Author / Co-Founder, Q Ideas
October 9, 2013

Anxiety crept into my world in my mid-thirties, unsuspecting and stealth, as most trials do when you are already in a freefall. The panic arrived four months after I landed on the streets of New York, having relocated from the suburbs of Atlanta with three children, two toy poodles, one husband, and our minivan.

We’d moved from south to north, suburbs to city, margin to constraint. Yet I carried a gnawing feeling that the move was less driven by the demands of running our non-profit, but more by my personal conviction that I wasn’t living this one life well.

New York was my reckless abandon. To sell almost everything, break from the comfort we’d created, and begin fresh. It was easier, in some ways, to take this route, than try to revamp our current context. All or nothing in most pursuits, this marked a pattern I began to see when looking back over my life in the months that followed. But here I go getting ahead of myself.

The panic attacks began on a flight in mid-October, when the air was crisp and cool. Fall marked my favorite of seasons, brimming with pumpkin-spiced lattes and savory scones, but this year, fall yielded fear instead, in airplanes, subways, elevators, and crowds. Within two months, I’d become crippled.

This crippling creates a much smaller, fearful version of your once creative self. Doubts and fears plague your plans, and you slowly retreat. Most interestingly, it continued to surface in surprise situations that I thought were within my safety zone. As a result, my resilience slowly faded while the anxiety grew.

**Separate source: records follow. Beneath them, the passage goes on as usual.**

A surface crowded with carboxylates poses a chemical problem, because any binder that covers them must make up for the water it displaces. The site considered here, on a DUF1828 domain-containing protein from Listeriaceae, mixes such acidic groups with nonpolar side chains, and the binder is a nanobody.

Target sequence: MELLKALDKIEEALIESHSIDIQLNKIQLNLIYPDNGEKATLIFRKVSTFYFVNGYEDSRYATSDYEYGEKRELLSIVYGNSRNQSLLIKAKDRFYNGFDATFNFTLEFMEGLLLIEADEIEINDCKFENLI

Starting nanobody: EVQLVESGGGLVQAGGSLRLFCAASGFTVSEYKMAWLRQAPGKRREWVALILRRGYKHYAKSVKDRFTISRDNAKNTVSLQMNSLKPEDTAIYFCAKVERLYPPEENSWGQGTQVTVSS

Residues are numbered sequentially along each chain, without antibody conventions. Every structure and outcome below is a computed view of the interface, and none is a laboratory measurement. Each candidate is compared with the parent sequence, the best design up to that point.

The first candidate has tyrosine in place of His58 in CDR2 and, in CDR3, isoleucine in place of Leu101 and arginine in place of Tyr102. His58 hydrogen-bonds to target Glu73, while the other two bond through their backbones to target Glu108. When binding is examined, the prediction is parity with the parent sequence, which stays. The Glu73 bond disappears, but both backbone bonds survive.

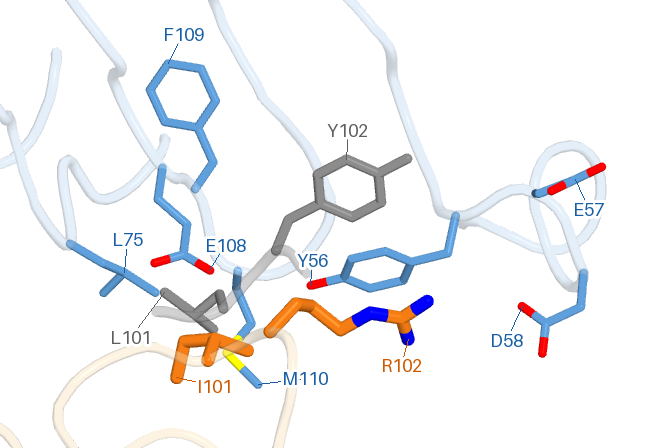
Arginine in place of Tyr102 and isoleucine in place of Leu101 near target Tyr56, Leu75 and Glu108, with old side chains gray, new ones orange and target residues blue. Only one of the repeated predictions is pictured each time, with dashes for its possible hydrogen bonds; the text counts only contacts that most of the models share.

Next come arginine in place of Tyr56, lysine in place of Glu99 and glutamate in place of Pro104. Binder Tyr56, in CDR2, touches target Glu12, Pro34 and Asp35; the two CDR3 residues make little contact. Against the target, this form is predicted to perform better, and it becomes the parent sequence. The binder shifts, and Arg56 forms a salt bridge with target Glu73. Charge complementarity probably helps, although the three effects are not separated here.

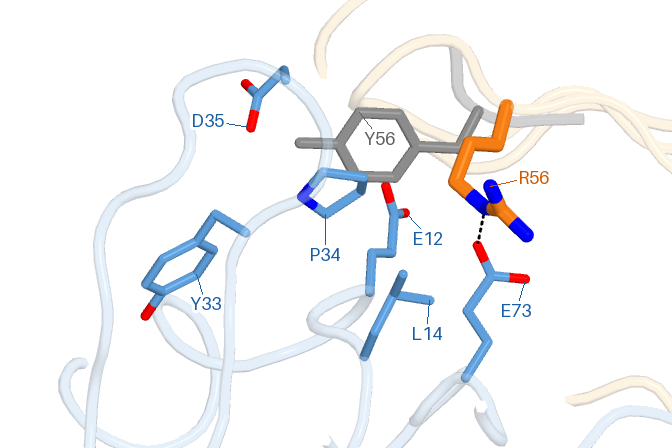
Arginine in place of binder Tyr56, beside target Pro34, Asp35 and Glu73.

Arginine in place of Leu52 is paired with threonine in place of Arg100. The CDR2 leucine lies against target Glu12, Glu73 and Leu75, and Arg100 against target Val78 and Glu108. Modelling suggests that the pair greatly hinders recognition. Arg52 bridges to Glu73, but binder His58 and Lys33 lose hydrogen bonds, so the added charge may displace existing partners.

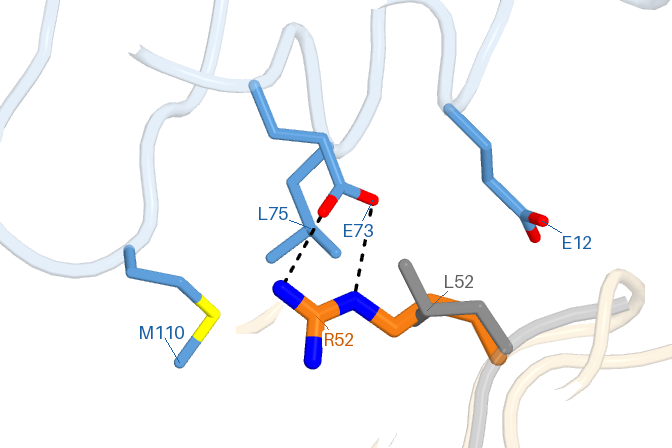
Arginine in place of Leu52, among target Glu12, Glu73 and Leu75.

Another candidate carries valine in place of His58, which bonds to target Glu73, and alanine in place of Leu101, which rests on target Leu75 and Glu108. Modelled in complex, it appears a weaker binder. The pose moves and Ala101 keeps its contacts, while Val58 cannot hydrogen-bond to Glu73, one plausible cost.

For eighteen months I fought this, with moments of reprieve and relapse throughout. Toward the end, surrender arrived in a way that’s virtually impossible to describe. In a crescendo moment, I cried out desperate midnight pleas for rescue, and in grace, it came. During the weeks that followed, a truth began to crystalize:

 

We fade when we don’t know who we are.

Words began to pour on pages, conversations began to stir hearts, as I paralleled my journey with others that had walked the same road as I, seeking the very specific purpose that exists deep within. When God’s first commandment to humankind was to cultivate the earth, perhaps He knew that if we didn’t, we’d go crazy.

My greatest joy is to walk with others as they wake to whispers of their own calling. The more our lives align with what God intended when He knit us in our mother’s womb, the more our freedom replaces fear.